(Extracted records)
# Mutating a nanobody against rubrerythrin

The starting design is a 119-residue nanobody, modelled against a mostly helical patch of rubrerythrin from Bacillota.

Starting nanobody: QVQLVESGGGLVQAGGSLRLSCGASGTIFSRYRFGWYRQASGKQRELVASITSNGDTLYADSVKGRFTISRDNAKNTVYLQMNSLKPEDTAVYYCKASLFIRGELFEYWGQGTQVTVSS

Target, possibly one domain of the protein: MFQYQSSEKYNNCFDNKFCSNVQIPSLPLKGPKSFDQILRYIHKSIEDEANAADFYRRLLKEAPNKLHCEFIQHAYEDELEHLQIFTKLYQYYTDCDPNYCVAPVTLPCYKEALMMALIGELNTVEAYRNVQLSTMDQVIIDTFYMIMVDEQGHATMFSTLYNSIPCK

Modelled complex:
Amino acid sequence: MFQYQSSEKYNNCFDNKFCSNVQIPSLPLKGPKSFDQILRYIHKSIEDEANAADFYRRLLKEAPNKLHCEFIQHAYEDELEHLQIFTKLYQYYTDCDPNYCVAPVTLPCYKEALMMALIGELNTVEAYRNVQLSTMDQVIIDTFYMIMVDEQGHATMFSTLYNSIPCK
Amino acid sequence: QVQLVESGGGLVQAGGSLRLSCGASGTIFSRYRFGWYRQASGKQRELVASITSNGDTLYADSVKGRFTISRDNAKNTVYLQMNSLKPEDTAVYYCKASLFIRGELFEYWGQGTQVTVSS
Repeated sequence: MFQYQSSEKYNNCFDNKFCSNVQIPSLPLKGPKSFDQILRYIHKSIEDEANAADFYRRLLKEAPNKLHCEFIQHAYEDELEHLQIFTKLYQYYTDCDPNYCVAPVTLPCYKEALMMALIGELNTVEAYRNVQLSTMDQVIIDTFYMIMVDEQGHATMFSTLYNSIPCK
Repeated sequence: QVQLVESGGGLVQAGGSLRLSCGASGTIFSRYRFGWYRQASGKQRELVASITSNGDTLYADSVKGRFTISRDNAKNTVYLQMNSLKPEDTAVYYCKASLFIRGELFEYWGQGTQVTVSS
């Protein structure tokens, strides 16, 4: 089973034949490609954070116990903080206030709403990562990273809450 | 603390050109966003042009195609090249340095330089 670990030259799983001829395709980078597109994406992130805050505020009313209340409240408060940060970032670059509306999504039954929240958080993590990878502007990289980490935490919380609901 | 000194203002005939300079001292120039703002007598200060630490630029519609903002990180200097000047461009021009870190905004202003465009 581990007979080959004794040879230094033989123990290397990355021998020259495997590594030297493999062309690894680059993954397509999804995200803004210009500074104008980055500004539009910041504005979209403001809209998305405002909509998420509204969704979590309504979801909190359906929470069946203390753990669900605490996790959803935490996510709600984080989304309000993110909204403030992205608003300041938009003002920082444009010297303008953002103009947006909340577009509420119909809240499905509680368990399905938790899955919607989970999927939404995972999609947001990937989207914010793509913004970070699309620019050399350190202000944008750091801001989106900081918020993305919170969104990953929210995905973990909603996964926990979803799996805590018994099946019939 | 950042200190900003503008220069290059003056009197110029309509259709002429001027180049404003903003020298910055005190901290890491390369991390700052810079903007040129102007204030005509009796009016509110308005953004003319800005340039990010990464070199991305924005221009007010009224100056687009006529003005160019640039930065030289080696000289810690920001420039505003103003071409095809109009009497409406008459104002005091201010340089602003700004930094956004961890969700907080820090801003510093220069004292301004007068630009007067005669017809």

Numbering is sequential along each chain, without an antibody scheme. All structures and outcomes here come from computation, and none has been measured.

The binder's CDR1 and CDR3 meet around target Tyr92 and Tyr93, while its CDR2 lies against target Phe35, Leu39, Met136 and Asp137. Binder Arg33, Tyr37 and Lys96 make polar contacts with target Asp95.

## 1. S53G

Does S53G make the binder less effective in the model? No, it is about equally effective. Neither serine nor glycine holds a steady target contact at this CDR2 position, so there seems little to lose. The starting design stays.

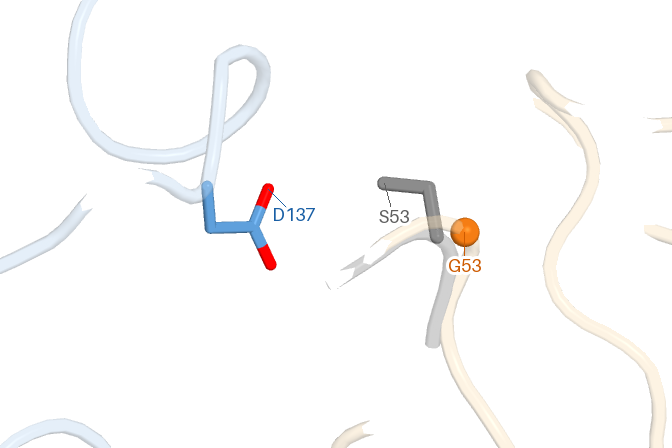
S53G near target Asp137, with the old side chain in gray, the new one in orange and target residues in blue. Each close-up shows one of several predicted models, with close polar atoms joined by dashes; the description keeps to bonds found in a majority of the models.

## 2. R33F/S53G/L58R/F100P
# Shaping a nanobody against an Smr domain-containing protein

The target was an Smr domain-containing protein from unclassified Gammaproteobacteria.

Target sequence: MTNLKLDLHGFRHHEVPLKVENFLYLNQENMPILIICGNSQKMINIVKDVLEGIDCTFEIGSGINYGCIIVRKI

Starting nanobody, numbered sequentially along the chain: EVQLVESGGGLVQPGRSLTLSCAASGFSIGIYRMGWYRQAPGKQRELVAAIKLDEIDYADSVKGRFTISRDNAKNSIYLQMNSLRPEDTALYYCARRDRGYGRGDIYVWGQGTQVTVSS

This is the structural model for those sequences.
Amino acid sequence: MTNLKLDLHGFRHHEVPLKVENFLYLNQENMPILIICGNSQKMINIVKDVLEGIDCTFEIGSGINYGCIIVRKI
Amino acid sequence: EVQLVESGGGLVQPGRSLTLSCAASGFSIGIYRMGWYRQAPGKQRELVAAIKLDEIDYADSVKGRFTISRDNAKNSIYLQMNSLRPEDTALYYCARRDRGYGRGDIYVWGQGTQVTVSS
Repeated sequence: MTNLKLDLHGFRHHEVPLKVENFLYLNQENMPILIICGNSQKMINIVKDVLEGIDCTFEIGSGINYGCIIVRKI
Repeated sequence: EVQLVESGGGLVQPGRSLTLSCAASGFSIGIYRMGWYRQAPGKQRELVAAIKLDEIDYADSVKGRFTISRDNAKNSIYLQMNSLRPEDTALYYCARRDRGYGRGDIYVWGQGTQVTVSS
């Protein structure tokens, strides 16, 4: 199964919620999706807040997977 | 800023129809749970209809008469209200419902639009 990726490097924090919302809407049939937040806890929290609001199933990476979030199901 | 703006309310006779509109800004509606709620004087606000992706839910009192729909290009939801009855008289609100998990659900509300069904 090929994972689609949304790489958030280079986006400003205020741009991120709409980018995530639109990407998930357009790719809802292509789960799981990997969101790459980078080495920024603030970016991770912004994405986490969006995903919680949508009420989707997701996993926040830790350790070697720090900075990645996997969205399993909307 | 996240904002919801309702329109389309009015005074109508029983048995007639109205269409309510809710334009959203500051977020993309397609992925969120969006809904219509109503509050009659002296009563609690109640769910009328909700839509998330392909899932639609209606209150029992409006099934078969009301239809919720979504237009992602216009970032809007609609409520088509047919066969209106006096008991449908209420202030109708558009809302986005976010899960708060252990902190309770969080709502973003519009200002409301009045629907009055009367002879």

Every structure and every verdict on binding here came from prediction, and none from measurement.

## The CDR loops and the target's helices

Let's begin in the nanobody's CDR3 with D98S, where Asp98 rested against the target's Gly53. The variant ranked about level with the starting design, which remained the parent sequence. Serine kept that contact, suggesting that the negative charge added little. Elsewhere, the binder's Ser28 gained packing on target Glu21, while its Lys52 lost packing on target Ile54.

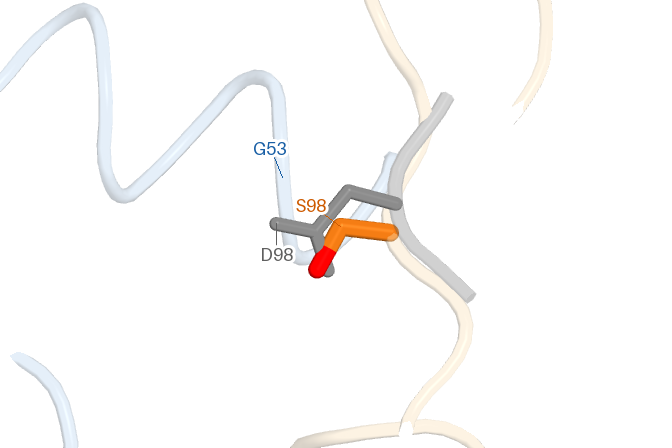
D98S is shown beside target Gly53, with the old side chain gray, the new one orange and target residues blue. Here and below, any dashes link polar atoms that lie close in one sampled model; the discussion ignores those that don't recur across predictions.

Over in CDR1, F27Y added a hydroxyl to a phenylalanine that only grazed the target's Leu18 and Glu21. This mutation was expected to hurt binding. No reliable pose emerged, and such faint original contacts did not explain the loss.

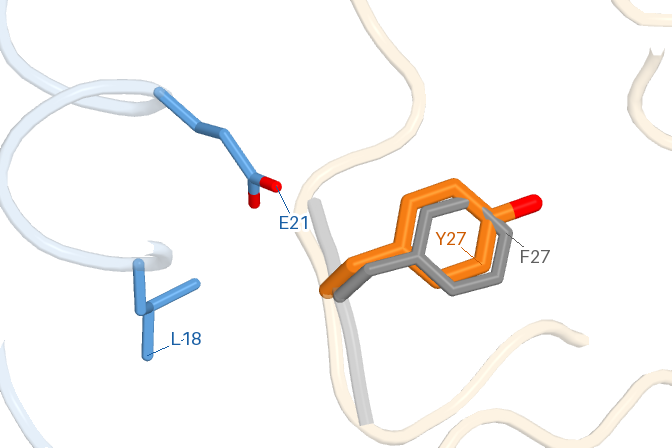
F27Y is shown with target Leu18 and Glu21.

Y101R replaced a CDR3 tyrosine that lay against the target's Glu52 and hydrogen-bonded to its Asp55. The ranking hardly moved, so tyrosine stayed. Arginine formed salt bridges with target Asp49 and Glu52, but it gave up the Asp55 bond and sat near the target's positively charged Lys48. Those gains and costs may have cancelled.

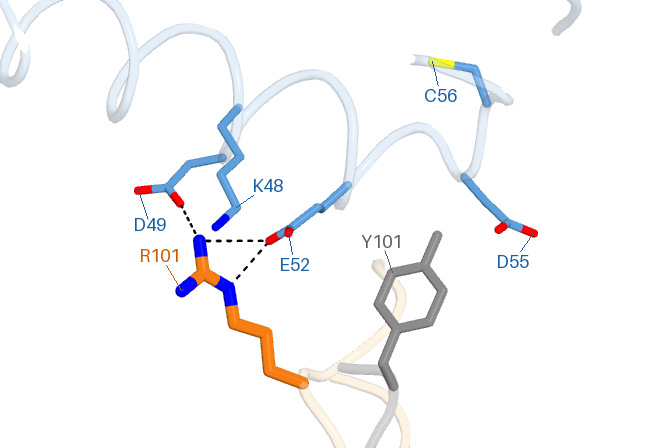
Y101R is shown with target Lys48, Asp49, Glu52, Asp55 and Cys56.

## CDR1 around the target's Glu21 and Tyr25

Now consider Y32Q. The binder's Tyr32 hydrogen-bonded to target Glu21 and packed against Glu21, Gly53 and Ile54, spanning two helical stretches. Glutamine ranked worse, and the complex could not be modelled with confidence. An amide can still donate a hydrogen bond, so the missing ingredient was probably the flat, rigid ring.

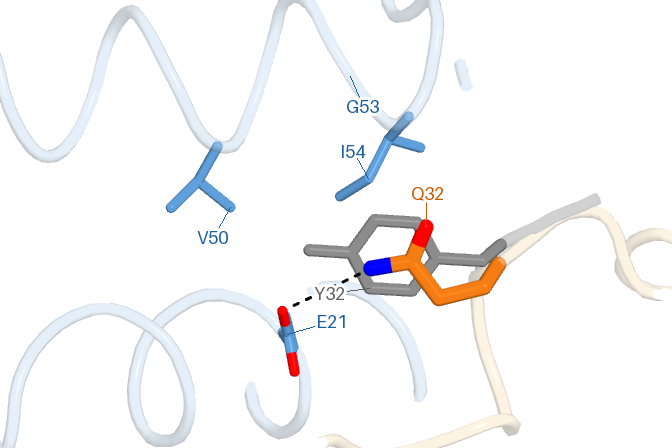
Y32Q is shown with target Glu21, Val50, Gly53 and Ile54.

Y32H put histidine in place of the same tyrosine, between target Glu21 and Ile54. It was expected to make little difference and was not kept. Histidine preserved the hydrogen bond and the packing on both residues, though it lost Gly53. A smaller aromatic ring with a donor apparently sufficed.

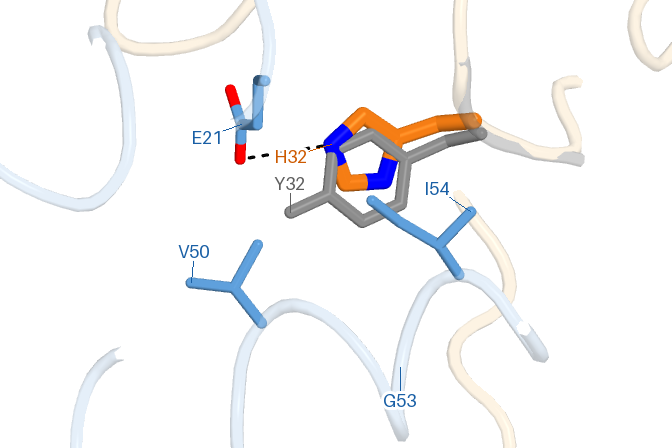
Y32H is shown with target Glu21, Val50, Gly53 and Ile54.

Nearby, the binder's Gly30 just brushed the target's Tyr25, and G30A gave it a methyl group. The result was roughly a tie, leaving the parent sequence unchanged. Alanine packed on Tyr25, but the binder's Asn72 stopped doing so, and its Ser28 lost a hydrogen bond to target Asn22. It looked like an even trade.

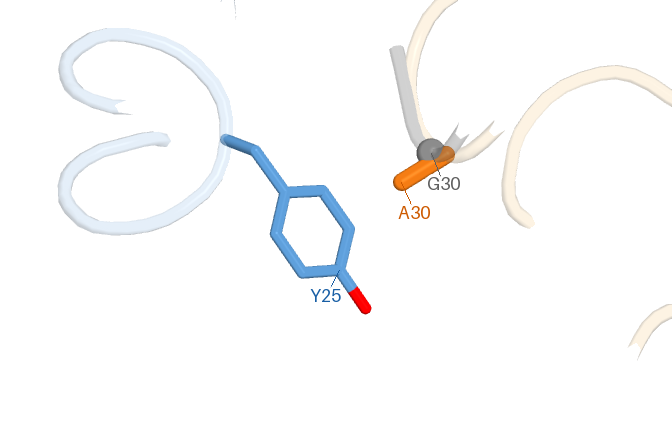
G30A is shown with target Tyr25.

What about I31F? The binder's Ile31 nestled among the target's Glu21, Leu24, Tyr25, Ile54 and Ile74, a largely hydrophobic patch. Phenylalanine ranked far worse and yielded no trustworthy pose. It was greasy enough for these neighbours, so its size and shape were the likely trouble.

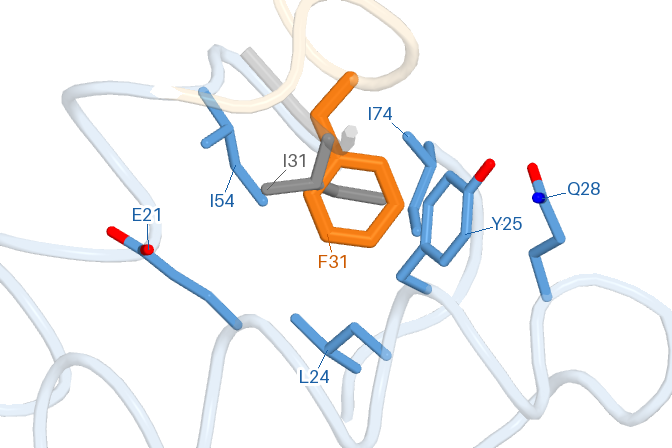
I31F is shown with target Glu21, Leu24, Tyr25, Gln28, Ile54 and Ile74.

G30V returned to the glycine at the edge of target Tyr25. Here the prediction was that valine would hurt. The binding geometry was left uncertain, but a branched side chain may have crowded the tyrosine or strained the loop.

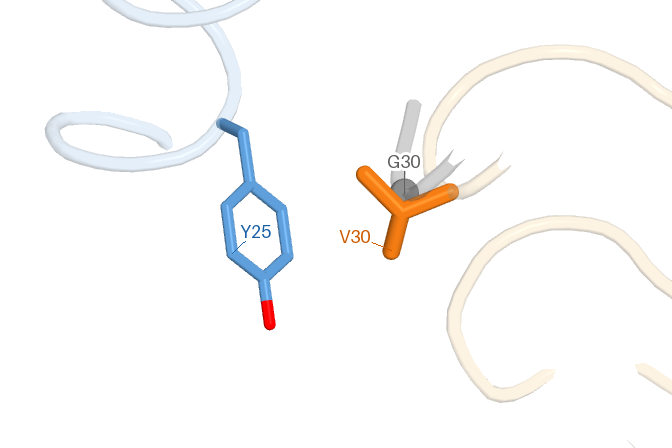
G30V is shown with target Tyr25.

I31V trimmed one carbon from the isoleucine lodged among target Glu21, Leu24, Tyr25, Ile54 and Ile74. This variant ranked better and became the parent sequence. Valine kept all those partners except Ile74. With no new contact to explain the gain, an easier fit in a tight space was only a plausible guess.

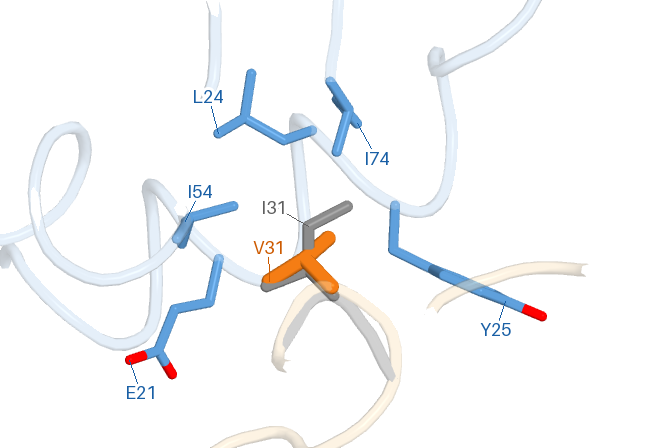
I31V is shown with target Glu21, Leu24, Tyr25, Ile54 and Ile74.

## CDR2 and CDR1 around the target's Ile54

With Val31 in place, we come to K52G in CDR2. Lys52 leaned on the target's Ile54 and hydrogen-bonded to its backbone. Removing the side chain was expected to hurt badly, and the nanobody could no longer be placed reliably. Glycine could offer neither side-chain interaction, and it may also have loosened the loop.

[Task details]
An exact restatement of the lines from the one with "## CDR2 and CDR1 around the target's Ile54" through the last line of the data is the only acceptable answer.

[Solved problem]
## CDR2 and CDR1 around the target's Ile54

With Val31 in place, we come to K52G in CDR2. Lys52 leaned on the target's Ile54 and hydrogen-bonded to its backbone. Removing the side chain was expected to hurt badly, and the nanobody could no longer be placed reliably. Glycine could offer neither side-chain interaction, and it may also have loosened the loop.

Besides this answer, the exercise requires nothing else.